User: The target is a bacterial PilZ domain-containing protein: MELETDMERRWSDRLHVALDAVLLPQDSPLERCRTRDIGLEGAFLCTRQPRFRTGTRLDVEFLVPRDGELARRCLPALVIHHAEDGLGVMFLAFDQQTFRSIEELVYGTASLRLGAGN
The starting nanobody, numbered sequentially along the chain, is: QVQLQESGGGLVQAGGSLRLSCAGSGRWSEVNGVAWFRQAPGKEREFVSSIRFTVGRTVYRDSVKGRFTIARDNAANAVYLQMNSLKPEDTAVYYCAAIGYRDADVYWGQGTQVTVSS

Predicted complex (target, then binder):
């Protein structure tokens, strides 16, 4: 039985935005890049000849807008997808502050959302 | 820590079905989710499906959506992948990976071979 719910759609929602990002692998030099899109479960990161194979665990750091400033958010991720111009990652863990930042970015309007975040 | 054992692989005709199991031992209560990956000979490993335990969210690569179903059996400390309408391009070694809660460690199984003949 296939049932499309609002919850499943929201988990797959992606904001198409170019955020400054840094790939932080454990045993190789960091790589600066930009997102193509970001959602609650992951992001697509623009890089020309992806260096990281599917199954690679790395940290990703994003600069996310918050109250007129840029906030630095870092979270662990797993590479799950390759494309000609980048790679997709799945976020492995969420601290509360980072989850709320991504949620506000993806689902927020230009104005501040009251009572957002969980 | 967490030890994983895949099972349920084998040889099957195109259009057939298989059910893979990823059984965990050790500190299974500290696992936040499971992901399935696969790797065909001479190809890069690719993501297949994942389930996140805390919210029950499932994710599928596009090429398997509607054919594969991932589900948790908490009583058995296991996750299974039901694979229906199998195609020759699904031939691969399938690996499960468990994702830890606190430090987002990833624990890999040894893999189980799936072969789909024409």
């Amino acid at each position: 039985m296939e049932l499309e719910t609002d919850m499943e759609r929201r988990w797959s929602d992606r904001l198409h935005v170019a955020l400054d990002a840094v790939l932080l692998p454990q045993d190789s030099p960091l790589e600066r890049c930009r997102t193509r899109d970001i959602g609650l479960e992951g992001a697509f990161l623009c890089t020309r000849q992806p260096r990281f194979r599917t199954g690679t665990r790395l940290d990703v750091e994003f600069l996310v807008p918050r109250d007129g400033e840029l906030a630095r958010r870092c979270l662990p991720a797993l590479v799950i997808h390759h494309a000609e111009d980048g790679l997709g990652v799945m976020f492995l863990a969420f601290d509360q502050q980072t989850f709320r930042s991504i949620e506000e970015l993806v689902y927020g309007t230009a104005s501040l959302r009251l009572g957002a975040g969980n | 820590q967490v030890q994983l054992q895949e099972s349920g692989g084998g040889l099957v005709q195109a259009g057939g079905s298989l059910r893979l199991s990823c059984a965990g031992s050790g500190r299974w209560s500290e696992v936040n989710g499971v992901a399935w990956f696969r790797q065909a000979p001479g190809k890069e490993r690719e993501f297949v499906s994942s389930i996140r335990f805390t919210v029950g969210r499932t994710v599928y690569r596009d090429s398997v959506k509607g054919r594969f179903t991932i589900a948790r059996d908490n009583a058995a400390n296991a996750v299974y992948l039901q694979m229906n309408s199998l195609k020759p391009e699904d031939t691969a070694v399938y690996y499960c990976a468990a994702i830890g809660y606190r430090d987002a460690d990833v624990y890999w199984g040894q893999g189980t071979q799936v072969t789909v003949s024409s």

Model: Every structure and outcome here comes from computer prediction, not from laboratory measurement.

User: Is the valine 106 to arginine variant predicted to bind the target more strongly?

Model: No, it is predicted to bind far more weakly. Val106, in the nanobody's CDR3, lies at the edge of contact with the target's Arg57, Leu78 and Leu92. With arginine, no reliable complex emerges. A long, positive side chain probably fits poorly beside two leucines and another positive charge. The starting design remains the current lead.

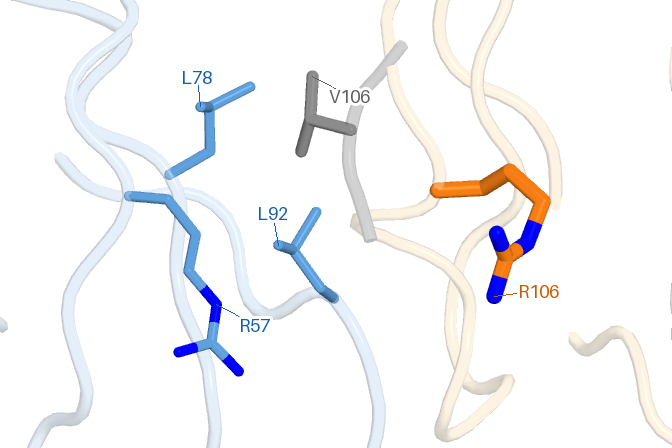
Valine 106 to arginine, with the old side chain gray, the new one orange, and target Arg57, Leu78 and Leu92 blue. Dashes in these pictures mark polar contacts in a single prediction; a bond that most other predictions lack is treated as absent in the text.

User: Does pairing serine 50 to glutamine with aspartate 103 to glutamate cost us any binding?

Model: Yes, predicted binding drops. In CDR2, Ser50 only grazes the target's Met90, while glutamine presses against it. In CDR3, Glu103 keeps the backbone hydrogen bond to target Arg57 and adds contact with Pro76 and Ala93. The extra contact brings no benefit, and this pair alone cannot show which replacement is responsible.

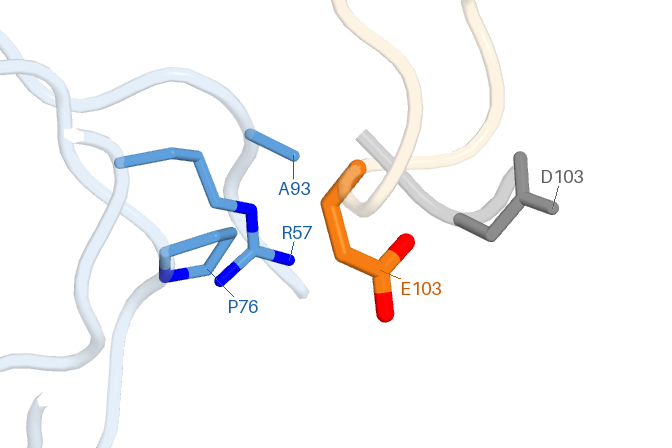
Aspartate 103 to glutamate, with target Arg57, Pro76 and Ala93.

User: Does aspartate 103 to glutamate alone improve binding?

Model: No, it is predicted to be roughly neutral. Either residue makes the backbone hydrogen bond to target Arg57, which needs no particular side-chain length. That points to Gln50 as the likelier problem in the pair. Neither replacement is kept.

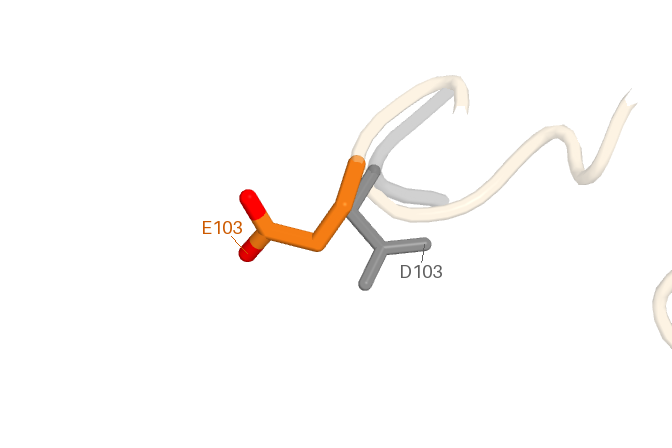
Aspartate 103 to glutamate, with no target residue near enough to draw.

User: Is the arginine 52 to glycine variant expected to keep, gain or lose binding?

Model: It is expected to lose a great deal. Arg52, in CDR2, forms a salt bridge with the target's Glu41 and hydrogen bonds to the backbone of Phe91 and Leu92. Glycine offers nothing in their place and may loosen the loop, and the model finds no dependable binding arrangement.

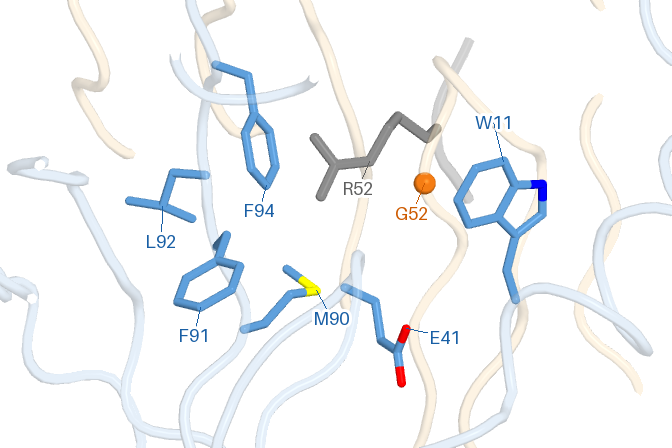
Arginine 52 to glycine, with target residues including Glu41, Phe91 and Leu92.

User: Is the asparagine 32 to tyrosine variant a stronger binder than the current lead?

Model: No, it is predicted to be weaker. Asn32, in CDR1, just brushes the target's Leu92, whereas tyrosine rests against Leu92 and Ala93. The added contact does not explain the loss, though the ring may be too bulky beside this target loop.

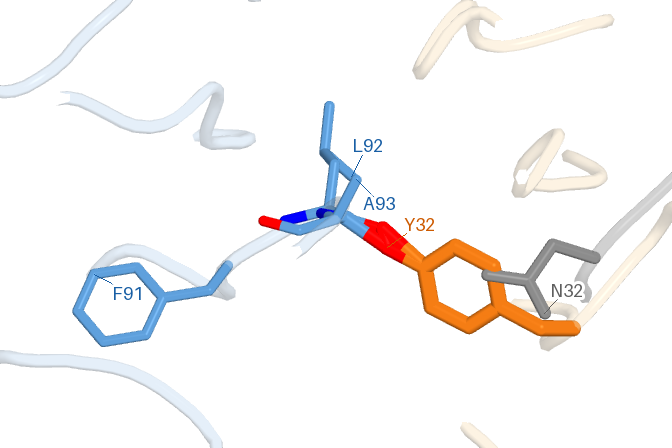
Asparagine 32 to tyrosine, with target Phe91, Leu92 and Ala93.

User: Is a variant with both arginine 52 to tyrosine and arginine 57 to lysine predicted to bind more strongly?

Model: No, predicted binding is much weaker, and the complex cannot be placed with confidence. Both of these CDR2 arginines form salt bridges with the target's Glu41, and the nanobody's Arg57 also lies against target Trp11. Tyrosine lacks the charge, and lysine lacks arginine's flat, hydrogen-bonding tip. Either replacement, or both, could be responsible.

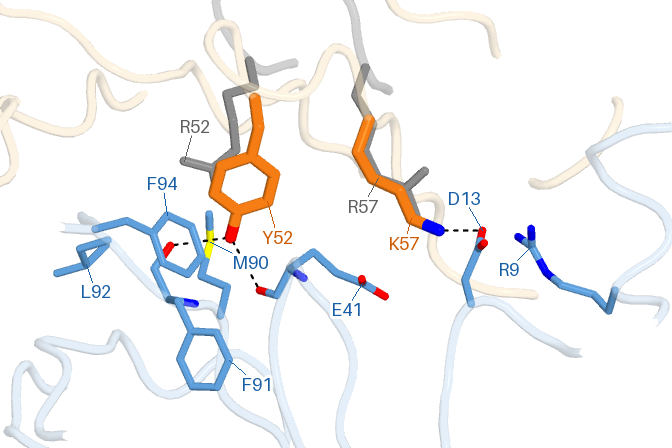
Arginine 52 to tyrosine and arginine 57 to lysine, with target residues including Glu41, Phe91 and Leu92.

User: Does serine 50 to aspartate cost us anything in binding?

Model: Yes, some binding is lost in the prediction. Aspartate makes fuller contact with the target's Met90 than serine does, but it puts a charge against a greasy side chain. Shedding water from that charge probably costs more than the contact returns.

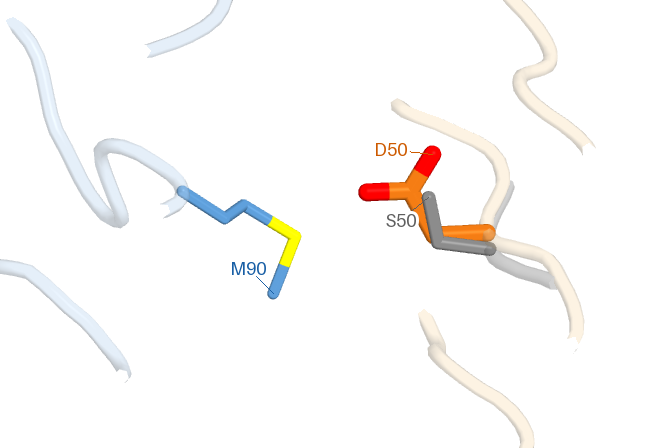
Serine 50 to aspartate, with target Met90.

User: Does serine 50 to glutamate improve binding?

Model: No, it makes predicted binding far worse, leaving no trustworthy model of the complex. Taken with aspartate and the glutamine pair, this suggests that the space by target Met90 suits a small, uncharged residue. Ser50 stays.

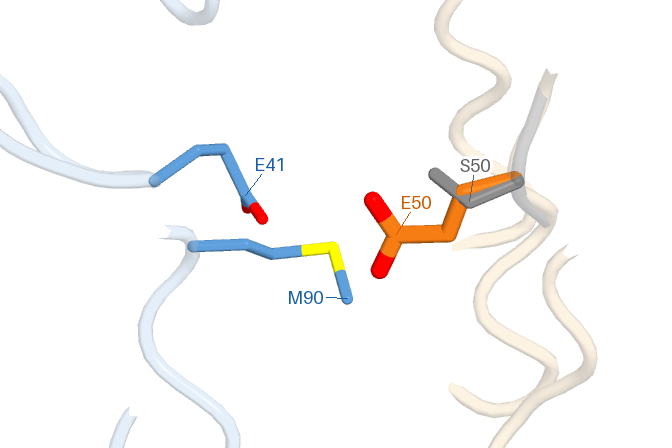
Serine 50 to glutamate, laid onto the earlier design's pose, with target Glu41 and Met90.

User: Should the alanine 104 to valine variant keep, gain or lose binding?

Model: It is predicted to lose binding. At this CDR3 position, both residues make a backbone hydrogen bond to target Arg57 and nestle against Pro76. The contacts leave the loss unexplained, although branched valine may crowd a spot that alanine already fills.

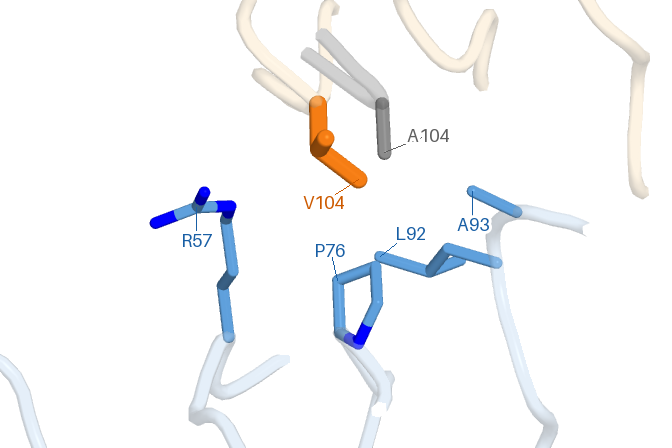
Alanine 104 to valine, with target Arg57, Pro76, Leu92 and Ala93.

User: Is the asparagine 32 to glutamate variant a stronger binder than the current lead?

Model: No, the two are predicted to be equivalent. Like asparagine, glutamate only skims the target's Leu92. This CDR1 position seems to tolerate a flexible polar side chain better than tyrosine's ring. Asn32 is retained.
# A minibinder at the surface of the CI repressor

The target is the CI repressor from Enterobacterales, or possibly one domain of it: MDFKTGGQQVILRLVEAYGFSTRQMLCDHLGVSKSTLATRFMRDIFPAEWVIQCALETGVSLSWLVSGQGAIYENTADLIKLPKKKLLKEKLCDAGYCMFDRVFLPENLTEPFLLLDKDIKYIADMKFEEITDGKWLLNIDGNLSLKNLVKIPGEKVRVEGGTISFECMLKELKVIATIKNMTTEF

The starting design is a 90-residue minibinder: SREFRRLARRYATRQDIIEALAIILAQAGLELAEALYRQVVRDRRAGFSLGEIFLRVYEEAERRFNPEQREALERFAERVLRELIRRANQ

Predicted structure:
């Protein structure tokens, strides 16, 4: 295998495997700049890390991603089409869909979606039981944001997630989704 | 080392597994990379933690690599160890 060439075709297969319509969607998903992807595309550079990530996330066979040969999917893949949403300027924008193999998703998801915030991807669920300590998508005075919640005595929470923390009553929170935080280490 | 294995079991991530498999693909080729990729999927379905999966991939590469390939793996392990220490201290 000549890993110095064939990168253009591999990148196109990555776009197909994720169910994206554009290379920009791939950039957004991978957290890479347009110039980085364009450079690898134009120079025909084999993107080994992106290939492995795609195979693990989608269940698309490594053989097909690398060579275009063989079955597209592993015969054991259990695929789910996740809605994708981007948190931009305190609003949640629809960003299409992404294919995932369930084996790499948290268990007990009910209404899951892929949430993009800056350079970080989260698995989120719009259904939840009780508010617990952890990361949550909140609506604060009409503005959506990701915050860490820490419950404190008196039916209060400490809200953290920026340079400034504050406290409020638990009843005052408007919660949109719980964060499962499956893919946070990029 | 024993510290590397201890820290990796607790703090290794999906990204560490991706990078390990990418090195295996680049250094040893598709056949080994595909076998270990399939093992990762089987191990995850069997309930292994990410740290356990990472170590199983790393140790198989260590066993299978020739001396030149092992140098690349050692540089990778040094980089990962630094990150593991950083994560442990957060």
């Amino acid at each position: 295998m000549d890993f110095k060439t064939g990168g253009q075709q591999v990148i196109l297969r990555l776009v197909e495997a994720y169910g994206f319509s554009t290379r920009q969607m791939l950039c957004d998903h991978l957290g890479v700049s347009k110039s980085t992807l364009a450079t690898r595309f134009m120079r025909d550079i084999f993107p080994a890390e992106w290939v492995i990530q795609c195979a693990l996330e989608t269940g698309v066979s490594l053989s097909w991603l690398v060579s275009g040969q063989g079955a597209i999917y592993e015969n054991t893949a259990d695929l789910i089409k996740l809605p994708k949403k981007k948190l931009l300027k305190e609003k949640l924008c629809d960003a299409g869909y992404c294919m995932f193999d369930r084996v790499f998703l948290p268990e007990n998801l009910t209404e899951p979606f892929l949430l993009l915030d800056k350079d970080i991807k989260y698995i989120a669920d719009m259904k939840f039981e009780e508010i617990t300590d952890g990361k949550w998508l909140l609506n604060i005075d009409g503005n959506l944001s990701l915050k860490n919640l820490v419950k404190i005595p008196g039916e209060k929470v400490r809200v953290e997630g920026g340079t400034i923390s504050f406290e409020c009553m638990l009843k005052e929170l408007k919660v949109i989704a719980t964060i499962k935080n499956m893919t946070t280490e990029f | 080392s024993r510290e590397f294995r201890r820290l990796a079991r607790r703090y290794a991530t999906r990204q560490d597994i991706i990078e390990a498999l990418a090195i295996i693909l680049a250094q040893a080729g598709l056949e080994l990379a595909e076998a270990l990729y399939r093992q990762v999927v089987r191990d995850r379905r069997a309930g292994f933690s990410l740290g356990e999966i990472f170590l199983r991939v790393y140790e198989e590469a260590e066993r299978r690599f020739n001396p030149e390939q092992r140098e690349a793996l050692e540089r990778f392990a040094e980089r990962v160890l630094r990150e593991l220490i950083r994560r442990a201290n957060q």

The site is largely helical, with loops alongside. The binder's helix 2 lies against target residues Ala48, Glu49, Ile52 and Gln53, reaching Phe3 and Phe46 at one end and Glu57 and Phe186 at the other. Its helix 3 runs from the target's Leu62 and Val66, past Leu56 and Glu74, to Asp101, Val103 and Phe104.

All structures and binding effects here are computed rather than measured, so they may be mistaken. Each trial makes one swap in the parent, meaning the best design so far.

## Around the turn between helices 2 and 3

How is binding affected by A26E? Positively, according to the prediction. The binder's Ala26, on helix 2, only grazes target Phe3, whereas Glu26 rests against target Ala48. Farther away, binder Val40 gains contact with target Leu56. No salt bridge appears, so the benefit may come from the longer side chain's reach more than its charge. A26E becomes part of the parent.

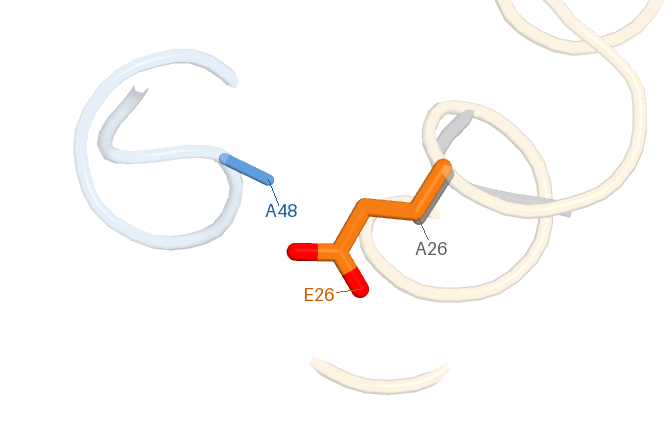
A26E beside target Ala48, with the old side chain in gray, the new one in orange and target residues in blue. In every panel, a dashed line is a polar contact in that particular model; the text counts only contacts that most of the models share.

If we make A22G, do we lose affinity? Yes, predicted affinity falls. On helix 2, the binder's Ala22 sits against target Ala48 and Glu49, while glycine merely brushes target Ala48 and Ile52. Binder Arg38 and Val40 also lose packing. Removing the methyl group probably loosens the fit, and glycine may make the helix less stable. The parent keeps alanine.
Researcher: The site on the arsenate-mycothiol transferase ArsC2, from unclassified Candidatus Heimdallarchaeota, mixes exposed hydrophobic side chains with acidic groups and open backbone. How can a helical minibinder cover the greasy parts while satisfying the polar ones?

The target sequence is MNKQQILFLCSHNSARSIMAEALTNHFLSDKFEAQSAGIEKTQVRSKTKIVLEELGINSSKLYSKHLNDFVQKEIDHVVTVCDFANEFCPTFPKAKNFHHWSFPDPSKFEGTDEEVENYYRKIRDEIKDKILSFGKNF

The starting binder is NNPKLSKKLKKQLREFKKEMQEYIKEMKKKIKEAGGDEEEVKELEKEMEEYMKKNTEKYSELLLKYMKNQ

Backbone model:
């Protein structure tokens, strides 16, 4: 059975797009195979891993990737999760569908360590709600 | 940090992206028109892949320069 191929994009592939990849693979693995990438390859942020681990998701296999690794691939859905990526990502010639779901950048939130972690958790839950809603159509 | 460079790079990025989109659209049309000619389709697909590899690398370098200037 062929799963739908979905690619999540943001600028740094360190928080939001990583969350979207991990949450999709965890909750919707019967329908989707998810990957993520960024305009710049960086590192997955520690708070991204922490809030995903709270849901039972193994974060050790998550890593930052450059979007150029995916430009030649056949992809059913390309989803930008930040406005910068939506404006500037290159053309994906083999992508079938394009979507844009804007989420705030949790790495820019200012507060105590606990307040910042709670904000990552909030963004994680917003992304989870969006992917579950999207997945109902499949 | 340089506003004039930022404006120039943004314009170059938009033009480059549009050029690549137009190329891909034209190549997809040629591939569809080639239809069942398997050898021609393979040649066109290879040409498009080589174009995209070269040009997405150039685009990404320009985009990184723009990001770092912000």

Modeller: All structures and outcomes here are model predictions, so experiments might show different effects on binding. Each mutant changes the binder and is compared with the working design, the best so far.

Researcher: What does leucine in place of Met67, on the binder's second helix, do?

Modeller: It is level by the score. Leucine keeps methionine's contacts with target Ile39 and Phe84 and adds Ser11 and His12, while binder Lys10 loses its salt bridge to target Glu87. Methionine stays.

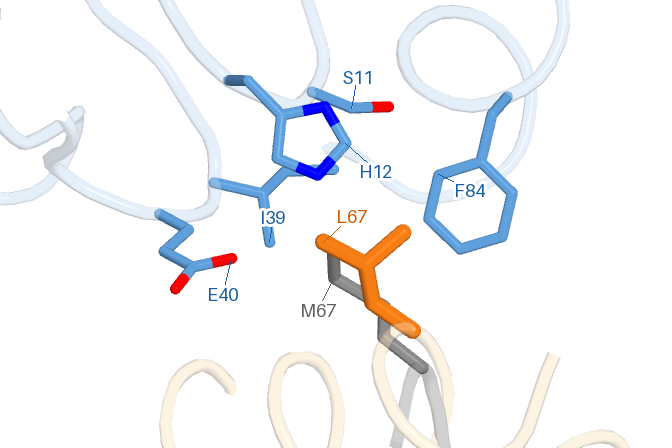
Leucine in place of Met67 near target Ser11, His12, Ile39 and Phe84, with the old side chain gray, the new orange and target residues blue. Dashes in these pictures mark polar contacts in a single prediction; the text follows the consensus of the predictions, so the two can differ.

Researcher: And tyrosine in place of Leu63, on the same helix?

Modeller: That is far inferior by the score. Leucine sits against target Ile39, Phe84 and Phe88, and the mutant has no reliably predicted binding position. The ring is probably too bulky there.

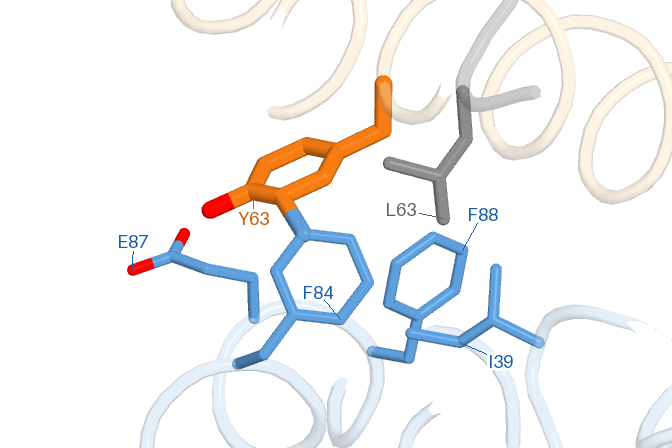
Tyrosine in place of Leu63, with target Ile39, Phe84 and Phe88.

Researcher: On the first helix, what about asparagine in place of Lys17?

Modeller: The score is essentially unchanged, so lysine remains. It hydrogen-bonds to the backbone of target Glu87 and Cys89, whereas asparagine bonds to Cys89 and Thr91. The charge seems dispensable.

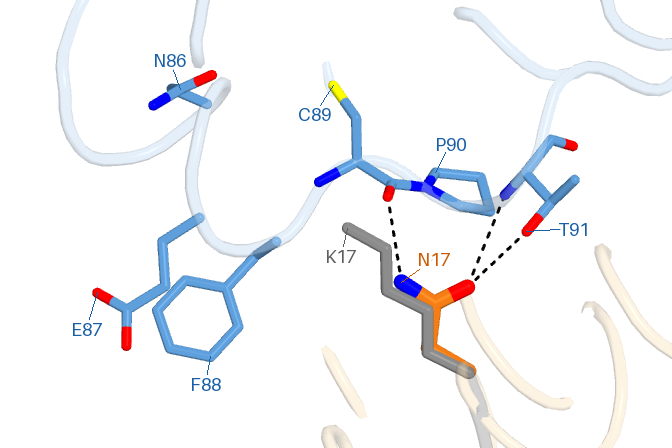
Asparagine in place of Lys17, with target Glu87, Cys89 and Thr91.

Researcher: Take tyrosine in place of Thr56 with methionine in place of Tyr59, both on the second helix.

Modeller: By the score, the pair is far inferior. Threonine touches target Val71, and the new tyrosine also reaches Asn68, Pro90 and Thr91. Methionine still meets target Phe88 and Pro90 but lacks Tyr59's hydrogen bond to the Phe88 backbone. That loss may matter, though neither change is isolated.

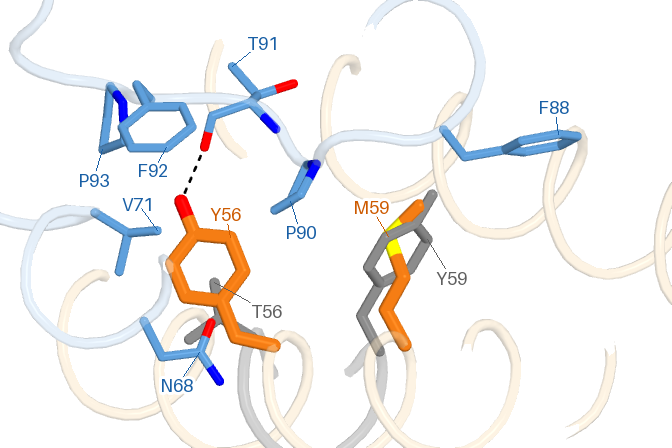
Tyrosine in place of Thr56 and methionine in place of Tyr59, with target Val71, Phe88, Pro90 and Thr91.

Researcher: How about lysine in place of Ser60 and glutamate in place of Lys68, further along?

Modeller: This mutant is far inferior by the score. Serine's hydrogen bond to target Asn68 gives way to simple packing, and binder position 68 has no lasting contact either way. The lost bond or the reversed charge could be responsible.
------------------------------------------------
» What needs to be done: Above are the records; print exactly the lines from the line with "Alanine 104 to valine, with" to the line with "The starting design is", including both, and nothing else.

» Answer:
Alanine 104 to valine, with target Arg57, Pro76, Leu92 and Ala93.

User: Is the asparagine 32 to glutamate variant a stronger binder than the current lead?

Model: No, the two are predicted to be equivalent. Like asparagine, glutamate only skims the target's Leu92. This CDR1 position seems to tolerate a flexible polar side chain better than tyrosine's ring. Asn32 is retained.
# A minibinder at the surface of the CI repressor

The target is the CI repressor from Enterobacterales, or possibly one domain of it: MDFKTGGQQVILRLVEAYGFSTRQMLCDHLGVSKSTLATRFMRDIFPAEWVIQCALETGVSLSWLVSGQGAIYENTADLIKLPKKKLLKEKLCDAGYCMFDRVFLPENLTEPFLLLDKDIKYIADMKFEEITDGKWLLNIDGNLSLKNLVKIPGEKVRVEGGTISFECMLKELKVIATIKNMTTEF

The starting design is a 90-residue minibinder: SREFRRLARRYATRQDIIEALAIILAQAGLELAEALYRQVVRDRRAGFSLGEIFLRVYEEAERRFNPEQREALERFAERVLRELIRRANQ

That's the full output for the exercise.